Far from assuring the markets, the request has created even more panic. I would have thought that the outcome of that outcry would be obvious.
If the patient shouts out to the nurses’ station that he’d like more medicine before the next dose is scheduled, it is abundantly clear that he’s worse off, not better. Either that, or the prescribed dosage was not right in the first place. I suspect that, in the case of Argentina and any such parallel situations, it’s a bit of both.Interest rates at 60% have an astonishing effect on indebtedness. If you borrow money at 60% for five years and you are not able to service the interest, the amount you owe at the end will be more than 10 times the original amount borrowed – whereas at 10% it would “only” be a little more than 1.5 times.
The real issue, though, is not just the effect of compound interest. It is practically impossible to find any asset that can yield the kind of return required to service and repay the debt. This was the scourge of the microlending industry, which served only to provide an illusion of short-term remedy, but ultimately further entrenched the poverty of the desperate borrowers.
The crisis in Argentina is exacerbated by the even bigger inflationary challenges in Venezuela, not to mention Turkey. No emerging market will escape the contagion, and that includes us.
The problem cannot be fixed with local interest rate policy or currency support – those only seek to address the symptoms, not the causes.
If you want to play in the big league, in the global economy, you must be competitive, at least at something.
Venezuela was gifted with huge oil reserves, but if you mess with how you manage that natural resource advantage, it won’t cover your mistakes forever. Oil production in Venezuela has halved over the past five years, which has primarily been attributed to intervention of various government policies, like expropriations and price fixing, which have affected private sector producer competitiveness.Confidence drives short-term market prices, but it is fundamental performance in the real economy that determines whether an economy will prosper, or even survive, in the long term.
The first tell-tale signs of things not going in the right direction locally are when there is a reluctance by foreign capital to invest through the local currency, forcing a country to fund capital projects (and current account deficits) in hard currency. The ugly other side of that coin is that locals, in turn, start only wanting to invest in hard currency earnings. These compounding capital flows strangle the very same local industry initiatives that are required to succeed to escape the country’s economic woes.
The gut reaction to this developing problem is often even more intervention, even more populist policies, and finally, nationalism, which creates an artificial imbalance in the natural competition – which is a cornerstone of the optimal functioning of capitalism and the efficient allocation of scarce resources.

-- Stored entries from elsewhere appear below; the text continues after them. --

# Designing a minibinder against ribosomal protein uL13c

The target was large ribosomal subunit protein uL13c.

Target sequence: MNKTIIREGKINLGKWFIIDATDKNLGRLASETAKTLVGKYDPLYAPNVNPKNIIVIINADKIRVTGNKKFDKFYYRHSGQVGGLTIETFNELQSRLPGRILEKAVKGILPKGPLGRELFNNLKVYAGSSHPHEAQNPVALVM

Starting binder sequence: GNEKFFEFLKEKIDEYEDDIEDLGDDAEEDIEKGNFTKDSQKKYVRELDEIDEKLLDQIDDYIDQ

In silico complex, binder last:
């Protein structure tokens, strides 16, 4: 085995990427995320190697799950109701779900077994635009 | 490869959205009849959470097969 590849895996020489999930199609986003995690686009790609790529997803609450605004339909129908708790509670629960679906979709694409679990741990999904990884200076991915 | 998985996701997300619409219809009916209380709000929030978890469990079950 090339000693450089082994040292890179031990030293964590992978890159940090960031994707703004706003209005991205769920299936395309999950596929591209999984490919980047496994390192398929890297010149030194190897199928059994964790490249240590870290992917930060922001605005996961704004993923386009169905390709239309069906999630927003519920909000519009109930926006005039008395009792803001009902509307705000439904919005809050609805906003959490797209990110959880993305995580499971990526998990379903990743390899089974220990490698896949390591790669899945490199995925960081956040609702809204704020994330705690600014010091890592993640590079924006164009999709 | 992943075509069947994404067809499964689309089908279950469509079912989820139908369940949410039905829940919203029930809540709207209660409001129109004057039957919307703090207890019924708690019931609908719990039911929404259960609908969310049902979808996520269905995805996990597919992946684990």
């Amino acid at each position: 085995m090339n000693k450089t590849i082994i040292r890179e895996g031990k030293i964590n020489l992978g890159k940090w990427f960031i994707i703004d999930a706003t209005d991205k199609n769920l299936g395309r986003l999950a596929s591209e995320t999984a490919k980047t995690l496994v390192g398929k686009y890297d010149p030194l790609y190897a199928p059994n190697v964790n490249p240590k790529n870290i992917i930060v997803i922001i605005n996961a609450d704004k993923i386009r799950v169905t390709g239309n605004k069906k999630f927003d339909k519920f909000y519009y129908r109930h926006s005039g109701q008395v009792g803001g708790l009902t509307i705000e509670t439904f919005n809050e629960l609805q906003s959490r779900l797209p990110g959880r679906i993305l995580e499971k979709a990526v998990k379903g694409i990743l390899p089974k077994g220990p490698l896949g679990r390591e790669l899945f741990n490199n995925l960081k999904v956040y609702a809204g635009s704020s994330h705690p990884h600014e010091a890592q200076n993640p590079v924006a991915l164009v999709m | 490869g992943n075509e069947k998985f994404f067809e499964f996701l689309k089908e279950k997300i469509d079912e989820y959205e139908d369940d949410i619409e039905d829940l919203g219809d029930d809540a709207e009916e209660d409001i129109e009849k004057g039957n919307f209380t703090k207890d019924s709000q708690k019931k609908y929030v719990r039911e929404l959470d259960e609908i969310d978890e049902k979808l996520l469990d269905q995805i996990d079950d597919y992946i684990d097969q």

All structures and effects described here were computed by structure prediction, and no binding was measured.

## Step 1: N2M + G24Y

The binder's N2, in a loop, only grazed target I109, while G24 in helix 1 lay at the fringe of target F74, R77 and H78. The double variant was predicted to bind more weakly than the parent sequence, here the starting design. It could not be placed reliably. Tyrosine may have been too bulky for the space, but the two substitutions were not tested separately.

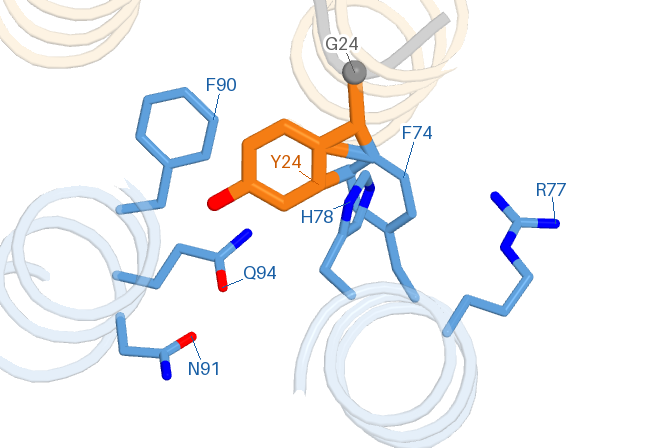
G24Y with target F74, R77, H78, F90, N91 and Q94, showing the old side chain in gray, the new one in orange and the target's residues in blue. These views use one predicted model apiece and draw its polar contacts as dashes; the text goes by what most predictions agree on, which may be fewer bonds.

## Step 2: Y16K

Money, real money that can pay for real things (like imported food), cannot be “created” out of thin air. No amount of such money creation, or national support, can rescue dying fundamentals.
Eventually, it may be the medicine that kills you, never mind the disease.
Only back-to-basics works. You have to get off the ever stronger, ever more specific antibiotics, at some point, and start changing your lifestyle – exercise and eat properly. We all know that.
Whichever external forces you wish to blame, it doesn’t matter. They remain external forces, out of your control. Business isn’t kind, particularly internationally, and empathy takes a back seat to opportunity.
Work out where you can compete, and then invest in and get those industries fit for the game. The capital will come, at the right price.
As the old adage in the equity markets goes – get back to work, the share price will look after itself.
Mark Barnes is CEO of the Post Office.